Strona:PL A Dumas Królowa Margot.djvu/100

Ta strona została przepisana.

— Dalibóg, sam nie pojmuję — odpowiedział La Mole. — Tak mi mocno serce bije... Nie jestem tchórzem, lecz nie wiem, dlaczego ten pałac wydaje mi się ponurym, nawet strasznym.
— Ja zaś — powiedział Coconnas — nie mogę znowu pojąć, dlaczego jestem bardzo wesoły. Wprawdzie, ubrany jestem cokolwiek niedbale — mówił dalej, rzuciwszy oczyma na swe podróżne ubranie — lecz to nie powinno mnie nawet obchodzić!.. zaniedbanie nadaje zuchowatą minę. Przytem, rozkazano mi nie tracić ani chwili czasu.
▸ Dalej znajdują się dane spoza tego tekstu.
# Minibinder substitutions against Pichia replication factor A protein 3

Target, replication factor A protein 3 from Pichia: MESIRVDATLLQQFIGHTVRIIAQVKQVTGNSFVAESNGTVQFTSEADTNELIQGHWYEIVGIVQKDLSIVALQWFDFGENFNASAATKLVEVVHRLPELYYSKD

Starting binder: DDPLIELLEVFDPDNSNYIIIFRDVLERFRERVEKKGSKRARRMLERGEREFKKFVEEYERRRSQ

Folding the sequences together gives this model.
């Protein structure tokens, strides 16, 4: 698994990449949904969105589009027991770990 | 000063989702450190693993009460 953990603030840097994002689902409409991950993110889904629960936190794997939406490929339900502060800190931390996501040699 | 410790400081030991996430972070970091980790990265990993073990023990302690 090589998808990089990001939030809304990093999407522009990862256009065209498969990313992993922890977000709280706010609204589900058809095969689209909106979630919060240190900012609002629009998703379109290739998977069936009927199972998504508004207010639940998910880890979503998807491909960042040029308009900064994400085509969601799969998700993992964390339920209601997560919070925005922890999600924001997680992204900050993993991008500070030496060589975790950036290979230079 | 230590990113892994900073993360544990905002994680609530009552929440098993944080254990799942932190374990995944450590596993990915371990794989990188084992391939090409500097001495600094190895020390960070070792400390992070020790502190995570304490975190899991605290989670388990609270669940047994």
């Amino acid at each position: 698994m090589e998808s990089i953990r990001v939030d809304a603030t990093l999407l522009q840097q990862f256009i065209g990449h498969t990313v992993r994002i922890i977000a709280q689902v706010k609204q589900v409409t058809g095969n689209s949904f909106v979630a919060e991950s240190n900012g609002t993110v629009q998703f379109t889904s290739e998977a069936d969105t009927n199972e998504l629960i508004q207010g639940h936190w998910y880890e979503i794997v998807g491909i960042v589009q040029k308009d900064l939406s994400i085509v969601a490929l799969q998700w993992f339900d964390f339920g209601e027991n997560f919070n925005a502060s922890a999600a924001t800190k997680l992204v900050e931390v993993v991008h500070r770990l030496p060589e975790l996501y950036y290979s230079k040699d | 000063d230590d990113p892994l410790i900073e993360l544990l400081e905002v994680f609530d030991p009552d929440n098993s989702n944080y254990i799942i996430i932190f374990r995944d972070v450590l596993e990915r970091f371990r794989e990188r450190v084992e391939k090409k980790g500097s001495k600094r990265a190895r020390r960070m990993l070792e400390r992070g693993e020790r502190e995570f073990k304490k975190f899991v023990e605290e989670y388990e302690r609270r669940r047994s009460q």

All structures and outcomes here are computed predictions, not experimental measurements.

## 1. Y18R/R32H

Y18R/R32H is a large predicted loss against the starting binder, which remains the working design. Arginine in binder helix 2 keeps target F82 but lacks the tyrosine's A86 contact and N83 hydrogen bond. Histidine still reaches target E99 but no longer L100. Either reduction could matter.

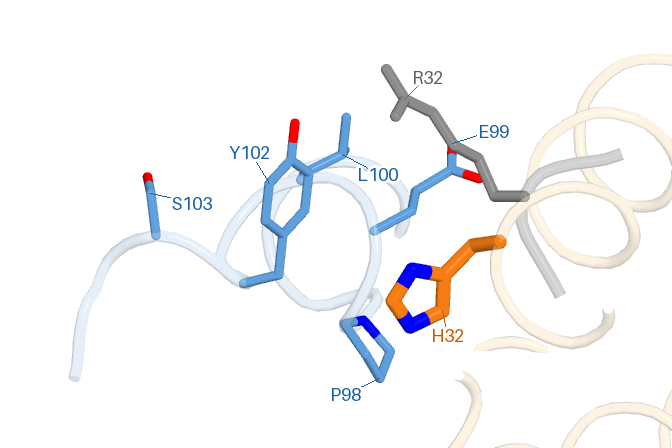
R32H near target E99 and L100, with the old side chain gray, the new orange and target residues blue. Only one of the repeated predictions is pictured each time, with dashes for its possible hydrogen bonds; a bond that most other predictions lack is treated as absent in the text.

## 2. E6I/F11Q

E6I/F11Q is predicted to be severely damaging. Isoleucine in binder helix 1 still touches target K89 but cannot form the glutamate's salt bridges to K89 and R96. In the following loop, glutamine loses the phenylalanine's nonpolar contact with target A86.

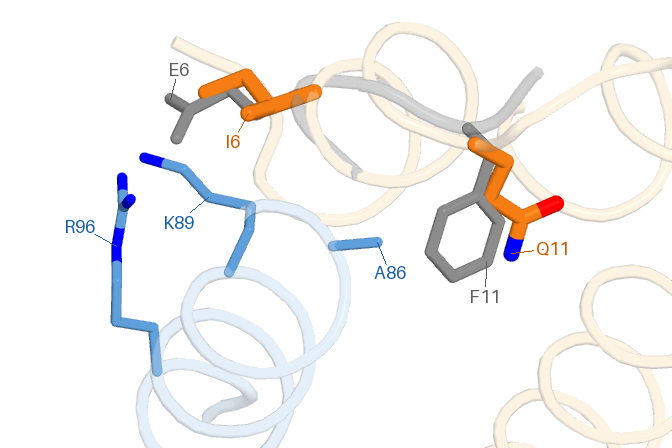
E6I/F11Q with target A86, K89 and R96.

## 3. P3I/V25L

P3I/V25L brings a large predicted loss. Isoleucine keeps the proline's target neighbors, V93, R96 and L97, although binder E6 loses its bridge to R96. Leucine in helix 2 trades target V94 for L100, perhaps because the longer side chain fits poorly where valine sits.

Zaniedbania więc w ubraniu za złe wziąć mi nie mogą, bo za to wykonywam rozkazy akuratnie.
I obadwaj poszli dalej, miotani odmiennemi uczuciami.
Luwr był mocno strzeżony; wszystkie warty podwojono.
Te środki ostrożności zakłopotały nieco dwóch naszych młodzieńców.
Lecz Coconnas, przypomniawszy sobie, że nazwisko księcia Gwizyusza działa na Paryżan, jakby jaki talizman, przystąpił do placówki i odwołując się do tego wszechwładnego nazwiska, zapytał, czy może wejść do Luwru.
W samej rzeczy, zdawało się, że nazwisko księcia wywarło niejaki wpływ na żołnierza, lecz tenże po chwili zapytał go o hasło.